Abschnitt 2 – Staatliche Schulen → Unterabschnitt 1 – Personal- und Sachbedarf

Titel: Schulgesetz (SchulG)
Normgeber: Rheinland-Pfalz
Amtliche Abkürzung: SchulG
Gliederungs-Nr.: 223-1
Normtyp: Gesetz

(1) Umfasst das Schulzentrum einer Verbandsgemeinde, verbandsfreien Gemeinde oder großen kreisangehörigen Stadt ein Gymnasium, erstattet der Landkreis dem Schulträger die auf das Gymnasium entfallenden und durch Zuschüsse des Landes oder sonstiger Dritter nicht gedeckten Kosten.

(2) Bei organisatorisch verbundenen Grund- und Realschulen plus erstattet die Verbandsgemeinde, verbandsfreie Gemeinde oder große kreisangehörige Stadt, die zum Schulbezirk der Grundschule gehört, dem Landkreis die auf die Grundschulen entfallenden und durch Zuschüsse des Landes oder sonstiger Dritter nicht gedeckten Kosten.

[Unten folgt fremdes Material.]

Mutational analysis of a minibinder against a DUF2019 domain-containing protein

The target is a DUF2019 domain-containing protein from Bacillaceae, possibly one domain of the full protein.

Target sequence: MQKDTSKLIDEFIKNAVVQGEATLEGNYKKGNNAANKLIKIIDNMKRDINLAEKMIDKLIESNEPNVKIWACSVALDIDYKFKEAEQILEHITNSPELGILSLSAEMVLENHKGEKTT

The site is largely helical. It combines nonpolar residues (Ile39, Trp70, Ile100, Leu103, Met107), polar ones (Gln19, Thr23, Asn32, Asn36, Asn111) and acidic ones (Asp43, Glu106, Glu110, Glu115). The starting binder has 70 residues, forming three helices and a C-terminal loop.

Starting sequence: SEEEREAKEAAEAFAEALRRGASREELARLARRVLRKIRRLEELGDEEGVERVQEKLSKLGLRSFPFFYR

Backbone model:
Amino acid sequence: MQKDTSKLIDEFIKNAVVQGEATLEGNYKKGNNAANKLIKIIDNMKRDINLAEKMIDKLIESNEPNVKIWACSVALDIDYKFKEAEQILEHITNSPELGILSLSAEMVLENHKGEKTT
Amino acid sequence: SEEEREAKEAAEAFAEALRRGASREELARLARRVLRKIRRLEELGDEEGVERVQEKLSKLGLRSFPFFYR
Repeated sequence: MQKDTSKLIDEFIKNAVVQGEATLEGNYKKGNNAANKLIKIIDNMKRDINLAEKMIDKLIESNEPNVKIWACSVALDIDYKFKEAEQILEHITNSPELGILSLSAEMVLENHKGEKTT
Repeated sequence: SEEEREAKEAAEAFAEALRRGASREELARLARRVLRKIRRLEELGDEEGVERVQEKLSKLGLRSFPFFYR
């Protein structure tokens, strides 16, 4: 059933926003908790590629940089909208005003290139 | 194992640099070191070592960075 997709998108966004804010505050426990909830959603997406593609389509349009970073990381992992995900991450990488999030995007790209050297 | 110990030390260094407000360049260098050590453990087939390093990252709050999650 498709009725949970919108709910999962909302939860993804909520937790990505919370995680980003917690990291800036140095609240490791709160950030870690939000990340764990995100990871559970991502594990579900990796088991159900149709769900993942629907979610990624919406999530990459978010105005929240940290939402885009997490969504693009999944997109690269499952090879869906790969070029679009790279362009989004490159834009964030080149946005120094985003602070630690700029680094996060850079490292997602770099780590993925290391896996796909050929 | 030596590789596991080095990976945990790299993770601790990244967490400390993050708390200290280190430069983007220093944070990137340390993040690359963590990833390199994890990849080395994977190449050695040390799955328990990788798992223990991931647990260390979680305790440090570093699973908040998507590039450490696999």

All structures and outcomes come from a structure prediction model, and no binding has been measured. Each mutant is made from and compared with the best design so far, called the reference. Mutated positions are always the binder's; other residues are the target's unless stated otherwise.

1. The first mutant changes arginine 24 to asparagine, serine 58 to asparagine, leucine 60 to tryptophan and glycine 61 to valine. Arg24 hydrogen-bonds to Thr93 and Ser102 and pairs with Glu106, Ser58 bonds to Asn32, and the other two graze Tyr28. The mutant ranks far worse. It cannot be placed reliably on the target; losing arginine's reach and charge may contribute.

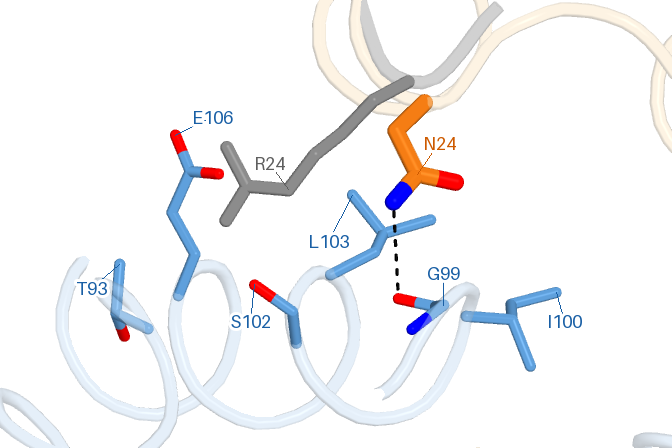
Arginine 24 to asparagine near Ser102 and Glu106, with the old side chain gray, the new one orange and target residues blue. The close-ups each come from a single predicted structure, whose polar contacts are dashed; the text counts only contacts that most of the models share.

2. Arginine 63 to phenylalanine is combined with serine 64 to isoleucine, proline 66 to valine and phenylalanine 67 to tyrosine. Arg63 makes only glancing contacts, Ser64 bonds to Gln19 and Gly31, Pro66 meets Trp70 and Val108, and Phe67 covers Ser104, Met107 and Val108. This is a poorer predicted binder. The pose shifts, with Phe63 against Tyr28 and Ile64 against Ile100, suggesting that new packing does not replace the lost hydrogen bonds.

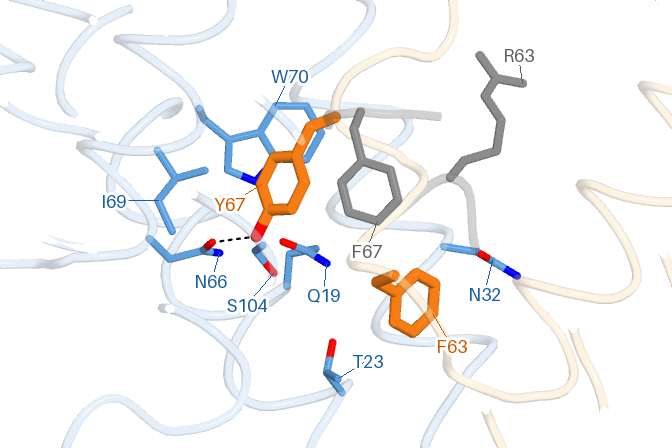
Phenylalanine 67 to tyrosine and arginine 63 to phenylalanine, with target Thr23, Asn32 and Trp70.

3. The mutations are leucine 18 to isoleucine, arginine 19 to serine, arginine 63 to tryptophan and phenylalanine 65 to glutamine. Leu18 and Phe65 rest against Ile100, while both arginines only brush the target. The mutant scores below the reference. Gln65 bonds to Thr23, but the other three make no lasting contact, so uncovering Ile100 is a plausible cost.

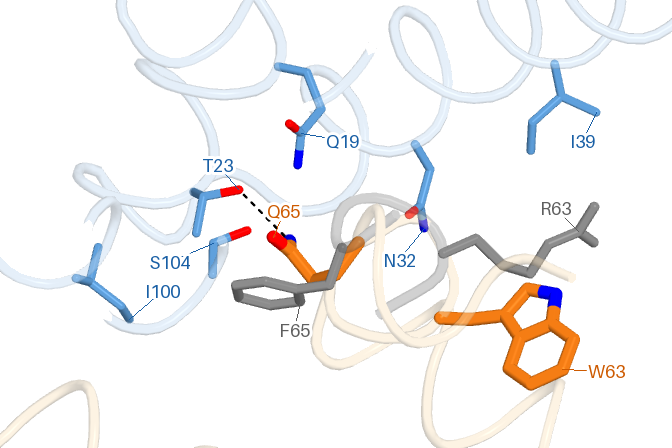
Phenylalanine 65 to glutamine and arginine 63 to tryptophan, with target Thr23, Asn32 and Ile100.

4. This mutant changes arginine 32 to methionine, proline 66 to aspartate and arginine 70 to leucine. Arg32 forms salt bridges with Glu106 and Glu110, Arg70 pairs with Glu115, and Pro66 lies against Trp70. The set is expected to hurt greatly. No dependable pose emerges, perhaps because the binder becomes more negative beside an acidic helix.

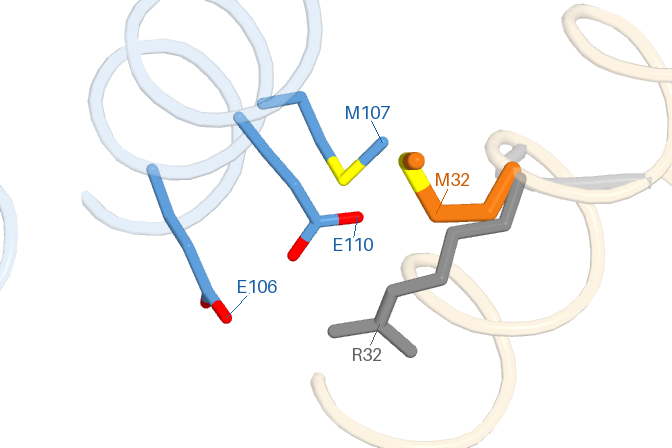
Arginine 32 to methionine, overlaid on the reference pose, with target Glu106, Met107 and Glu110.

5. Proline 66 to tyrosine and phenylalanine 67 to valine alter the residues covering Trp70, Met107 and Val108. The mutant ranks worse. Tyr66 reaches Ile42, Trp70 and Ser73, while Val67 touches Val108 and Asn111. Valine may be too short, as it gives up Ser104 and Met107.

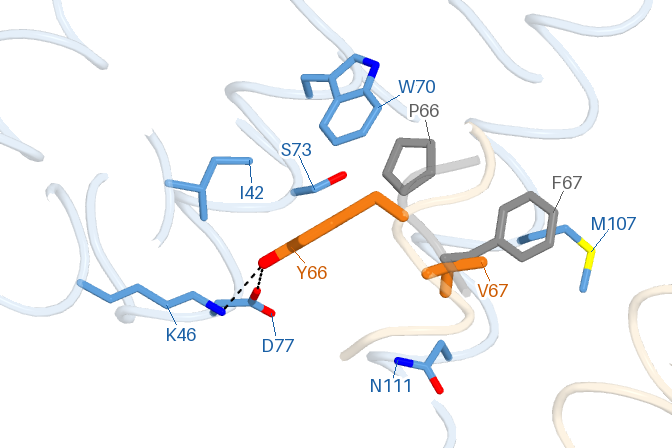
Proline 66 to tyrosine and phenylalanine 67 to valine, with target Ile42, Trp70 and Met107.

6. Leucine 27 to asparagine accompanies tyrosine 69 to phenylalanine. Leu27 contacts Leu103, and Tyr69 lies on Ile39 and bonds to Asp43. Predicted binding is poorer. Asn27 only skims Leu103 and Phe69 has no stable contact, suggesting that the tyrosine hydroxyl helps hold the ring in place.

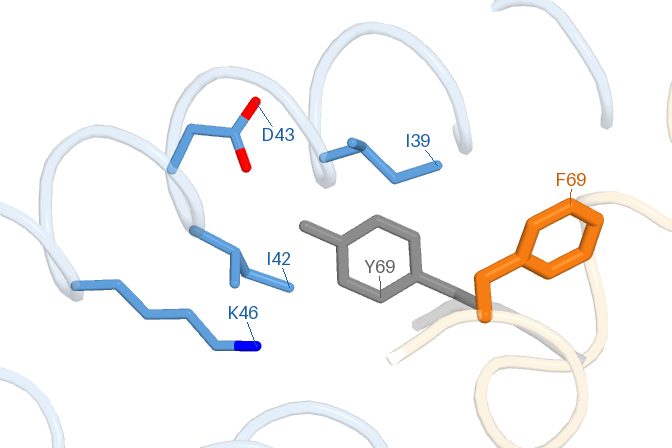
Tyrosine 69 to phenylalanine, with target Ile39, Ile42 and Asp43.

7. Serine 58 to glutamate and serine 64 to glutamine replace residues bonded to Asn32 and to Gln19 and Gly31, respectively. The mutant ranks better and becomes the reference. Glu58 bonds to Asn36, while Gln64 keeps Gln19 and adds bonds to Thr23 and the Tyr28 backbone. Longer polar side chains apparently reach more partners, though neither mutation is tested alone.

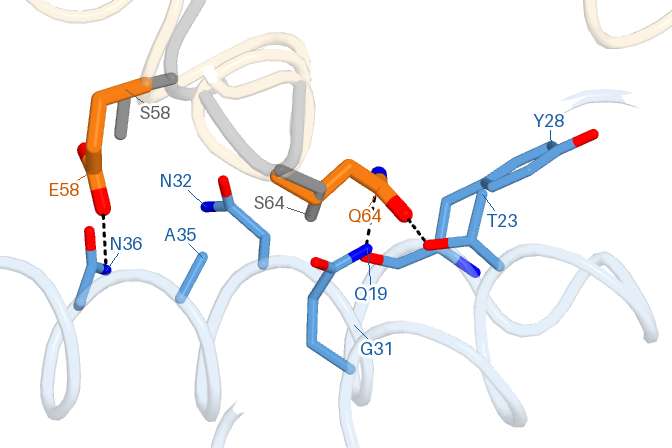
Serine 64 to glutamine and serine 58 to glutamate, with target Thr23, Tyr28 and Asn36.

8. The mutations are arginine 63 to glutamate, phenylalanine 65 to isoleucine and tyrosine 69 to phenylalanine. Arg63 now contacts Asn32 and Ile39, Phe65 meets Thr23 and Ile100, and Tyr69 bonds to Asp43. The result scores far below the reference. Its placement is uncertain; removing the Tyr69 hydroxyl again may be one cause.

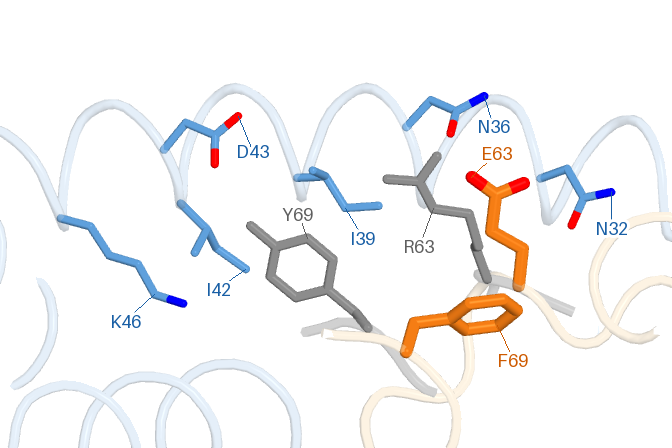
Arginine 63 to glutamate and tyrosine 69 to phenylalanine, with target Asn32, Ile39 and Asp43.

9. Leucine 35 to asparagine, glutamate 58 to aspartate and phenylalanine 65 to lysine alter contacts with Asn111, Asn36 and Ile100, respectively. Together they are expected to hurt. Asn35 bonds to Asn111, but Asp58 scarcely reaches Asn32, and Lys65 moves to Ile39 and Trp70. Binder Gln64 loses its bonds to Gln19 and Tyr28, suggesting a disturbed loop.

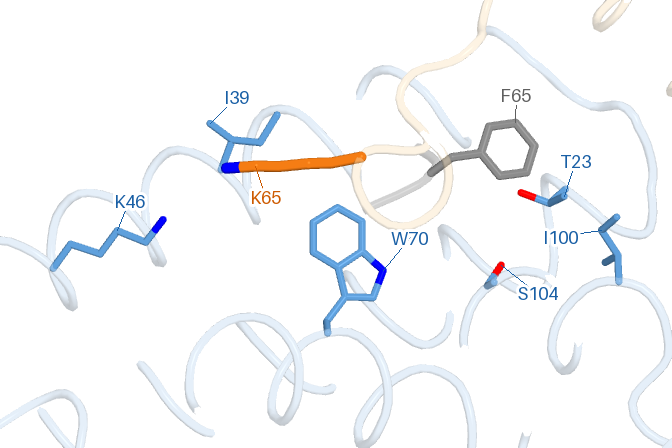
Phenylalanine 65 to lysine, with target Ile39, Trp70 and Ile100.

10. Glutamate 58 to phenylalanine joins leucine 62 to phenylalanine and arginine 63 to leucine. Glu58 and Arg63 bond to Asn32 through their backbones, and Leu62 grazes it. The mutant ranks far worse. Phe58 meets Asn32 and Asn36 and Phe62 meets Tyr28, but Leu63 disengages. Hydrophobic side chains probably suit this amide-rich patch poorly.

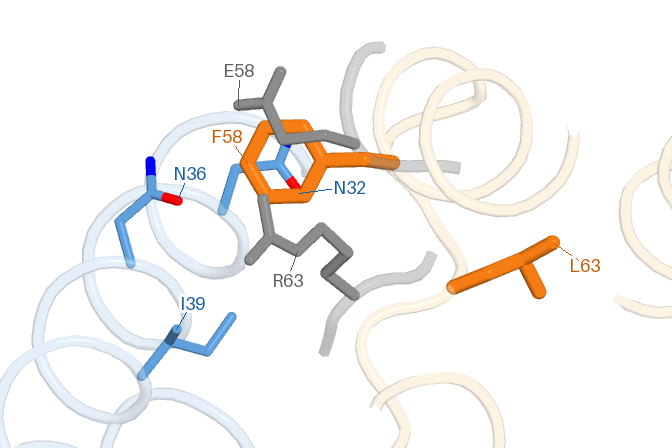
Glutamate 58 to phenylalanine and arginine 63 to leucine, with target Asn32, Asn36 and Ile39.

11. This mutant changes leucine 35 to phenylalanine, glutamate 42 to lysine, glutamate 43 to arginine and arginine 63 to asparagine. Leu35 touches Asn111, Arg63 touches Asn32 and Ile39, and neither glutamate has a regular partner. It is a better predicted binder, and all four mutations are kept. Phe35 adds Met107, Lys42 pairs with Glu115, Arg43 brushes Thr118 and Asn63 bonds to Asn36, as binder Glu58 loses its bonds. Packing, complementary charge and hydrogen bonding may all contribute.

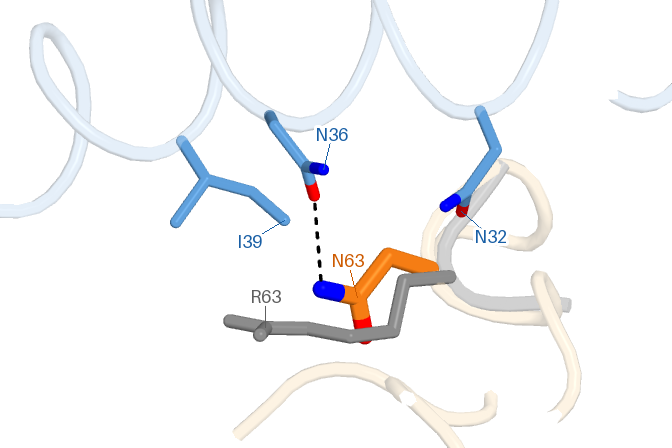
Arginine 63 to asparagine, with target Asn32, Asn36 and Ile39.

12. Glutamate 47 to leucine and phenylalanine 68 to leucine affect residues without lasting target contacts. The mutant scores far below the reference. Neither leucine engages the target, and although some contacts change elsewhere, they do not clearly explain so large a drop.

(3) Die Haushaltsansätze für die in den Absätzen 1 und 2 genannten Schulen sind im Einvernehmen mit der Gebietskörperschaft, die zur Erstattung verpflichtet ist, im Haushaltsplan zu veranschlagen. Wird ein Einvernehmen nicht erzielt und verletzt dadurch eine der beteiligten Gebietskörperschaften die ihr auf Grund dieses Gesetzes obliegenden Verpflichtungen, so gilt § 97 Abs. 4. Zuständige Kommunalaufsichtsbehörde ist die Aufsichts- und Dienstleistungsdirektion; sie hat die Schulbehörde zu hören.